Woman in Smart case changed by husband
ReligionNewsBlog.com • Sunday March 16, 2003
Associated Press, Mar. 15, 2003
C.G. WALLACE, Associated Press
SALT LAKE CITY – The woman arrested in the Elizabeth Smart case once decorated cakes professionally and worked as a beautician, but her family says she began wearing odd robes and panhandling after she married drifter Brian David Mitchell.
Mormon church headquarters.
“They went all crazy and homeless,” said Mark Thompson, one of Barzee’s six children from an earlier marriage.

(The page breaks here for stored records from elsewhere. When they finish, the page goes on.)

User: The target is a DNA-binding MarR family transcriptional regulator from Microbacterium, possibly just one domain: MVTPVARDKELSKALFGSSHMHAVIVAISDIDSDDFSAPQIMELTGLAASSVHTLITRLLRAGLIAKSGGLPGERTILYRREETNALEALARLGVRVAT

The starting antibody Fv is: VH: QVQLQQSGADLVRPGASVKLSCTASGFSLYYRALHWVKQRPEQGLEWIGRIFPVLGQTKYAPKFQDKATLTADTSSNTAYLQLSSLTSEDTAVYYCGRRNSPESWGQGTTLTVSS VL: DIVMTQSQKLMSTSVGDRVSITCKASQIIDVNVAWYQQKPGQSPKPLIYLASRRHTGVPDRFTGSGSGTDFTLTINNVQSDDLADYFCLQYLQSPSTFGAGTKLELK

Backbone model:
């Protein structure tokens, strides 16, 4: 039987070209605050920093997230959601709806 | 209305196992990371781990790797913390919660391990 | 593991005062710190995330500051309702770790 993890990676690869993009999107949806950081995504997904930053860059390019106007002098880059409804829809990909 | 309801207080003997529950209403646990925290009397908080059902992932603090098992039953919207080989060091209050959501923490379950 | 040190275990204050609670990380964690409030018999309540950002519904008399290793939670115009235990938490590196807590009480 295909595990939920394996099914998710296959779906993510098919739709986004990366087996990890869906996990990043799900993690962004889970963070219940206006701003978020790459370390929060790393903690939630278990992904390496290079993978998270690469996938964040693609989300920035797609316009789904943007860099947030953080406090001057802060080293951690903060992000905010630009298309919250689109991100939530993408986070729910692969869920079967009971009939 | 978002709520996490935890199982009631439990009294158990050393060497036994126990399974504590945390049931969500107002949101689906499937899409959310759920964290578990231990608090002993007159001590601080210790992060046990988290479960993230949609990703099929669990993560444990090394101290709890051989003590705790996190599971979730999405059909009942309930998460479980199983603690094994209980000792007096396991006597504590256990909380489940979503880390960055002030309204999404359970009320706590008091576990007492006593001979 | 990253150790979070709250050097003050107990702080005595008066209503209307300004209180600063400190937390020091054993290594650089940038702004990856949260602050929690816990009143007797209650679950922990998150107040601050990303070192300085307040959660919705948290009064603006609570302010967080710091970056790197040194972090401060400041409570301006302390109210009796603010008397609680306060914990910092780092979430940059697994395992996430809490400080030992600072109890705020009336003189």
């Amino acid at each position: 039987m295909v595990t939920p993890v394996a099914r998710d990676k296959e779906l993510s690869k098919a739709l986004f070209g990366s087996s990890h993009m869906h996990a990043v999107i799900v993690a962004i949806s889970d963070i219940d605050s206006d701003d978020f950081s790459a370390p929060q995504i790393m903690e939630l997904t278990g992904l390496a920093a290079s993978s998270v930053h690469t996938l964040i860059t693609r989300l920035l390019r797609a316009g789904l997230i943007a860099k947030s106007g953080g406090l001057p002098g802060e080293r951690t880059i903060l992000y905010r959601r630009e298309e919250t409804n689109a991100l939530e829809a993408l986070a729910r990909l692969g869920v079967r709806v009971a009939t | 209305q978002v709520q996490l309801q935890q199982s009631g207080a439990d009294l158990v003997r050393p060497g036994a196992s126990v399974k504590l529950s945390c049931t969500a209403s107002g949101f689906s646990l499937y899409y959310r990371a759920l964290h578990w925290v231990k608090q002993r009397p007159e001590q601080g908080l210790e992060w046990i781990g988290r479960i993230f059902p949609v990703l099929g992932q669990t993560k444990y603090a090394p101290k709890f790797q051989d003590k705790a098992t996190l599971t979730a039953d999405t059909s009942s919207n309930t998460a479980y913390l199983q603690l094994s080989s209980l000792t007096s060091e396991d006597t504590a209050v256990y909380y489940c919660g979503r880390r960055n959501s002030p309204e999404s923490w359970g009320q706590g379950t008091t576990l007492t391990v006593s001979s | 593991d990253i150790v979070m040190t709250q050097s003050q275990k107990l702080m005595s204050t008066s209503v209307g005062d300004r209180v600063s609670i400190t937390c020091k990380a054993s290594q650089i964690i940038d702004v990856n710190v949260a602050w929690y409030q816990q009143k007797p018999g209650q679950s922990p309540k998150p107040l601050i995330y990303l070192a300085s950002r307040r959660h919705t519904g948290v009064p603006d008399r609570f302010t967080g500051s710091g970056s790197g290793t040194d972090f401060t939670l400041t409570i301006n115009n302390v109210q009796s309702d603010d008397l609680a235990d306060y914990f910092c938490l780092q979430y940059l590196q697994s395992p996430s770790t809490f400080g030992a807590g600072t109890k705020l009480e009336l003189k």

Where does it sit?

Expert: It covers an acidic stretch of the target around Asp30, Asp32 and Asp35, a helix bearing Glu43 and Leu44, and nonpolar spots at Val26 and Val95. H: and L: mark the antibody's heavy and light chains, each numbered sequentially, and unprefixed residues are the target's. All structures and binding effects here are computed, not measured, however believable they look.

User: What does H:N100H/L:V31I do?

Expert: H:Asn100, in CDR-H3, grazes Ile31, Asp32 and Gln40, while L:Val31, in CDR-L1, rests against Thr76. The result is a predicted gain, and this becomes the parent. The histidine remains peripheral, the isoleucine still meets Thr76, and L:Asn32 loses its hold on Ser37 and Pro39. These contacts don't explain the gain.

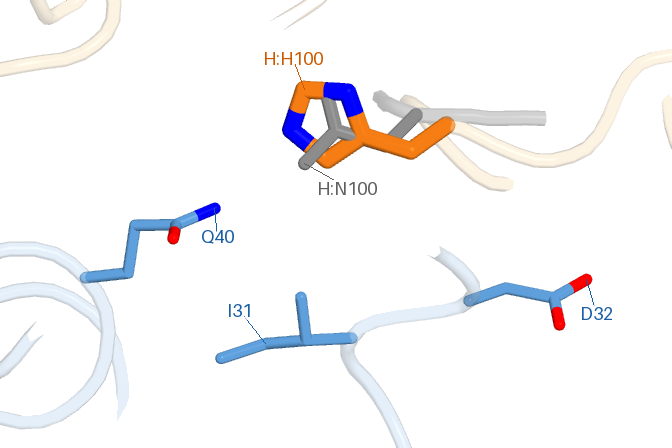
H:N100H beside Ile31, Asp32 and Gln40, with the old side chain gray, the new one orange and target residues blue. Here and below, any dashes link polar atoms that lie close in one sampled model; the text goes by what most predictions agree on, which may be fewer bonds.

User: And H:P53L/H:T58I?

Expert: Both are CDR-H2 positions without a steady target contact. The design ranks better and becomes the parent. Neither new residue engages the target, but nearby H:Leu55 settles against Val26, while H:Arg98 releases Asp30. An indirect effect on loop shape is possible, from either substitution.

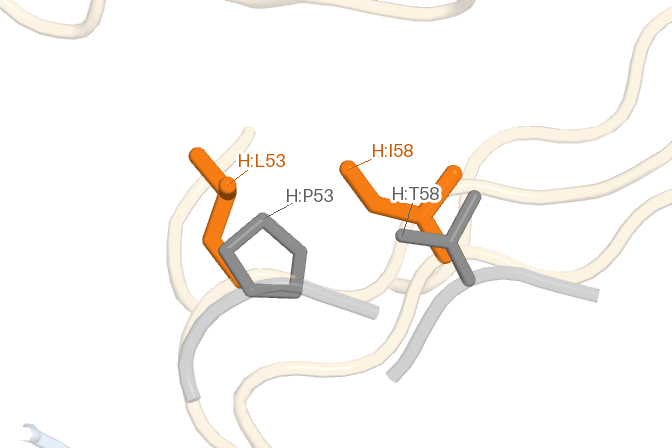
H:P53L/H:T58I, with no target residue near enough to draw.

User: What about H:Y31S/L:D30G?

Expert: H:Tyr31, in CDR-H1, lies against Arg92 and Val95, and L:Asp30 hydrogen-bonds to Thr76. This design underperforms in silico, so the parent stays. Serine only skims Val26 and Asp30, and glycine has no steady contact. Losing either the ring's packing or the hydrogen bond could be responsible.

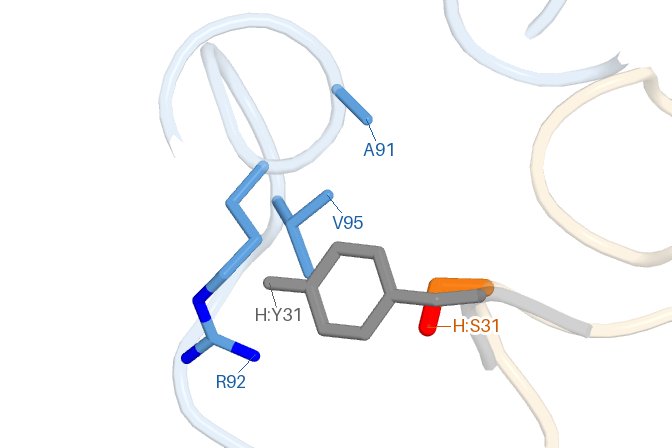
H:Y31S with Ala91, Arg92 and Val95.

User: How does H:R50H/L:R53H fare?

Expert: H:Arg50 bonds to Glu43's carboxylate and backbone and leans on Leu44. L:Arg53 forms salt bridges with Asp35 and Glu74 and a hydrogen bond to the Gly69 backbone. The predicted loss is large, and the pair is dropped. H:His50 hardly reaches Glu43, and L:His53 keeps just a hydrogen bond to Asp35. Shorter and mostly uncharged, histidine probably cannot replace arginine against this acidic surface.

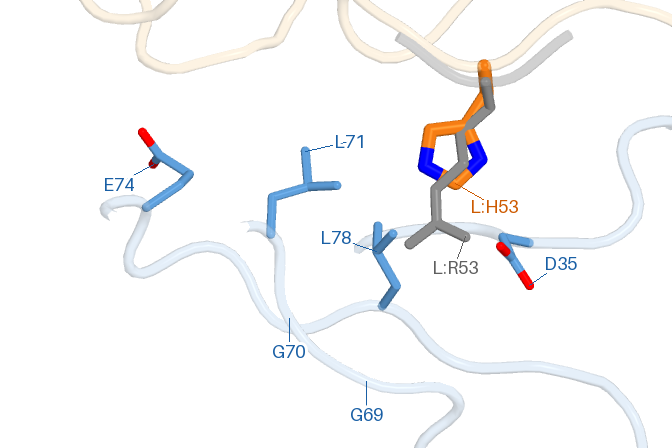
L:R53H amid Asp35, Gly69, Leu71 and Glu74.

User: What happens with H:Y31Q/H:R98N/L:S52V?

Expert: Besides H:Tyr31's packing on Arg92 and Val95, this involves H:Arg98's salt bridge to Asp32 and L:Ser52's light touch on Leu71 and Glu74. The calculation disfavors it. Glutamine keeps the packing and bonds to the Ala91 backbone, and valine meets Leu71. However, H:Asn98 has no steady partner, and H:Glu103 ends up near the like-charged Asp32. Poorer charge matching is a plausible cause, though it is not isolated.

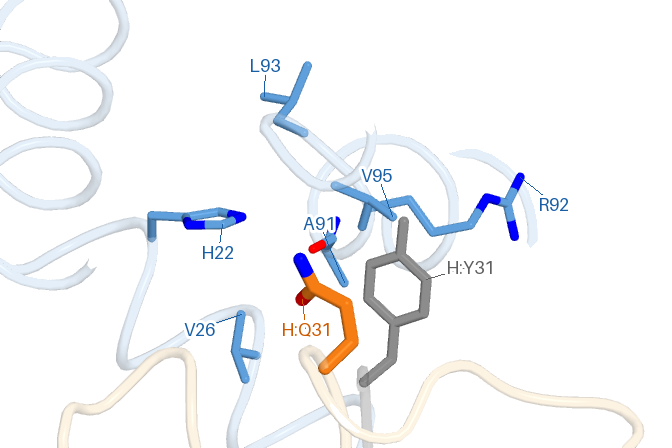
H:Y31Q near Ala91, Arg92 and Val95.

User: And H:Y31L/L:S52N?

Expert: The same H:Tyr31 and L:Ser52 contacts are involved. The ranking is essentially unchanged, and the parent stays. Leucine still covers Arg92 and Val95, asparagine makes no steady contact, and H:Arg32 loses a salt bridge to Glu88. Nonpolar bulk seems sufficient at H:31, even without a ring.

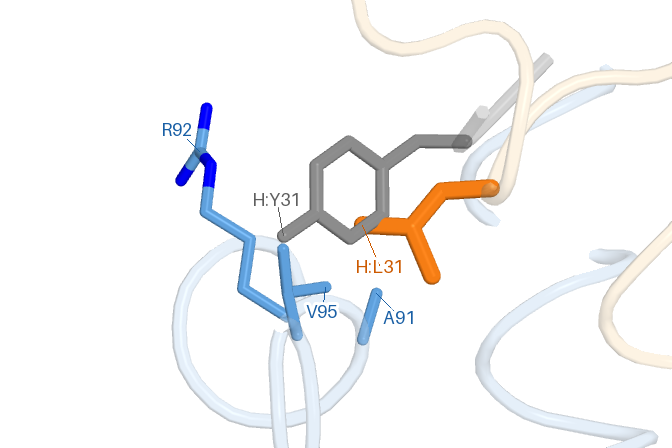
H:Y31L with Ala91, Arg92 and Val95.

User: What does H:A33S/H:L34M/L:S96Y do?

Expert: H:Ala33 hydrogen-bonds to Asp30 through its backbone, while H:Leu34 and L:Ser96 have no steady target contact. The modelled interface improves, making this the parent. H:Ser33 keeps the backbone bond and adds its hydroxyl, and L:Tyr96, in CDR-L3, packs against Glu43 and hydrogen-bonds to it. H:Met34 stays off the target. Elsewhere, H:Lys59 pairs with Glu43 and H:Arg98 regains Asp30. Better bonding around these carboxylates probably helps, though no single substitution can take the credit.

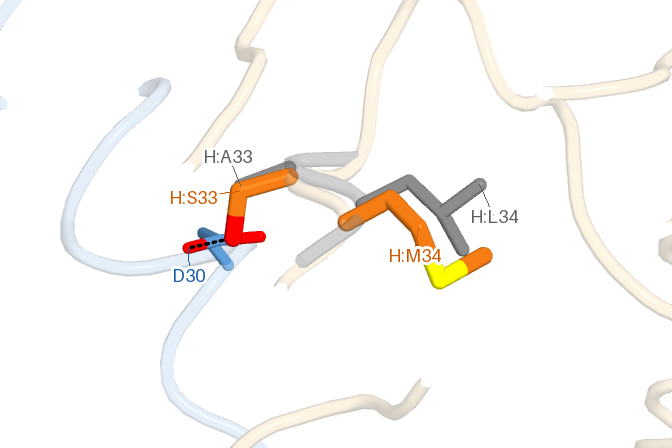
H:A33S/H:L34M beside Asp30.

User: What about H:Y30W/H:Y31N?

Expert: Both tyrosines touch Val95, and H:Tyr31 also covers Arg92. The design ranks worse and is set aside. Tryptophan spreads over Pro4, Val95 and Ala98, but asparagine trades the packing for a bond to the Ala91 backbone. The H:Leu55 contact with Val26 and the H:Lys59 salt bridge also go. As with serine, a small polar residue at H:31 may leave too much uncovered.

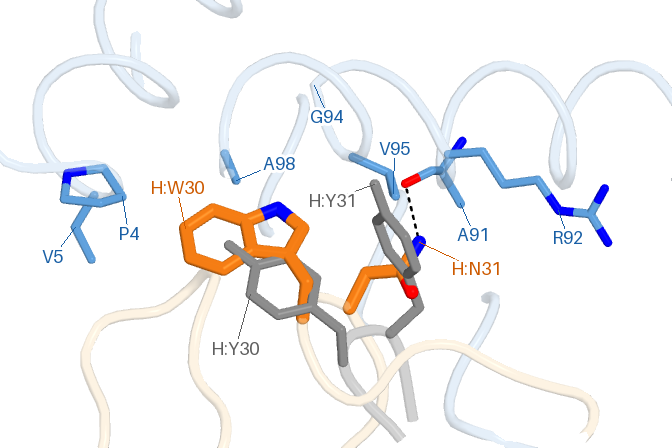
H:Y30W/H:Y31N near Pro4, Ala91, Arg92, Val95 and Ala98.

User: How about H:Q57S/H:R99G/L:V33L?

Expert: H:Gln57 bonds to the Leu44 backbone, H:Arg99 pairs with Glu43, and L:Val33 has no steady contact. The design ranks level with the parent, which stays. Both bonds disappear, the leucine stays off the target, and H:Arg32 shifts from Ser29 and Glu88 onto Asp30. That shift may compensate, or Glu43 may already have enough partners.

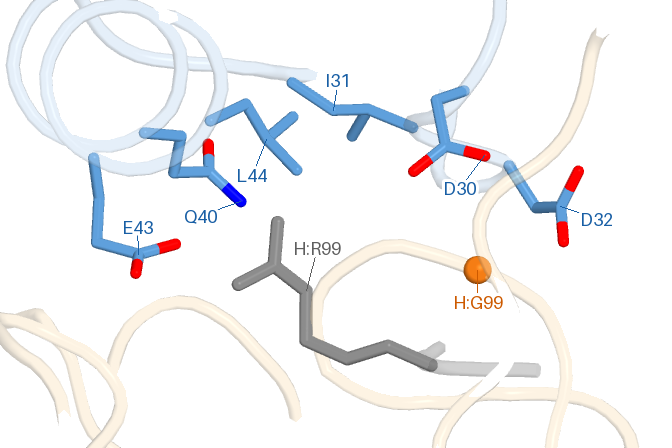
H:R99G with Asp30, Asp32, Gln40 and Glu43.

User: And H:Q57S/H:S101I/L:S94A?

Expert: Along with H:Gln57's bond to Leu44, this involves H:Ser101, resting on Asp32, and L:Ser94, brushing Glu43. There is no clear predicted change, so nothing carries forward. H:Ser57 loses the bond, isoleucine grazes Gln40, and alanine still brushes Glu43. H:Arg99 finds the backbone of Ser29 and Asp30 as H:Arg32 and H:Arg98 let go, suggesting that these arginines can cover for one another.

Police say Barzee played a role in Elizabeth’s kidnapping last June, then fled with her husband and the teenager into the foothills above the Smart family home and camped there for two months.
The three traveled back and forth to San Diego, investigators say, and Barzee may have been alone with the teen while Mitchell served six days in a California jail for vandalizing a church.
During those six days, Barzee told a friend, she prayed and was told by God that the three needed to return to Salt Lake City.
Vicki Cottrell, who has known Barzee for 28 years and is executive director of the National Alliance for the Mentally Ill of Utah, said Barzee told her from jail Friday that God also told her she and Mitchell would be picked up and “put in jail by the evildoers of the world.”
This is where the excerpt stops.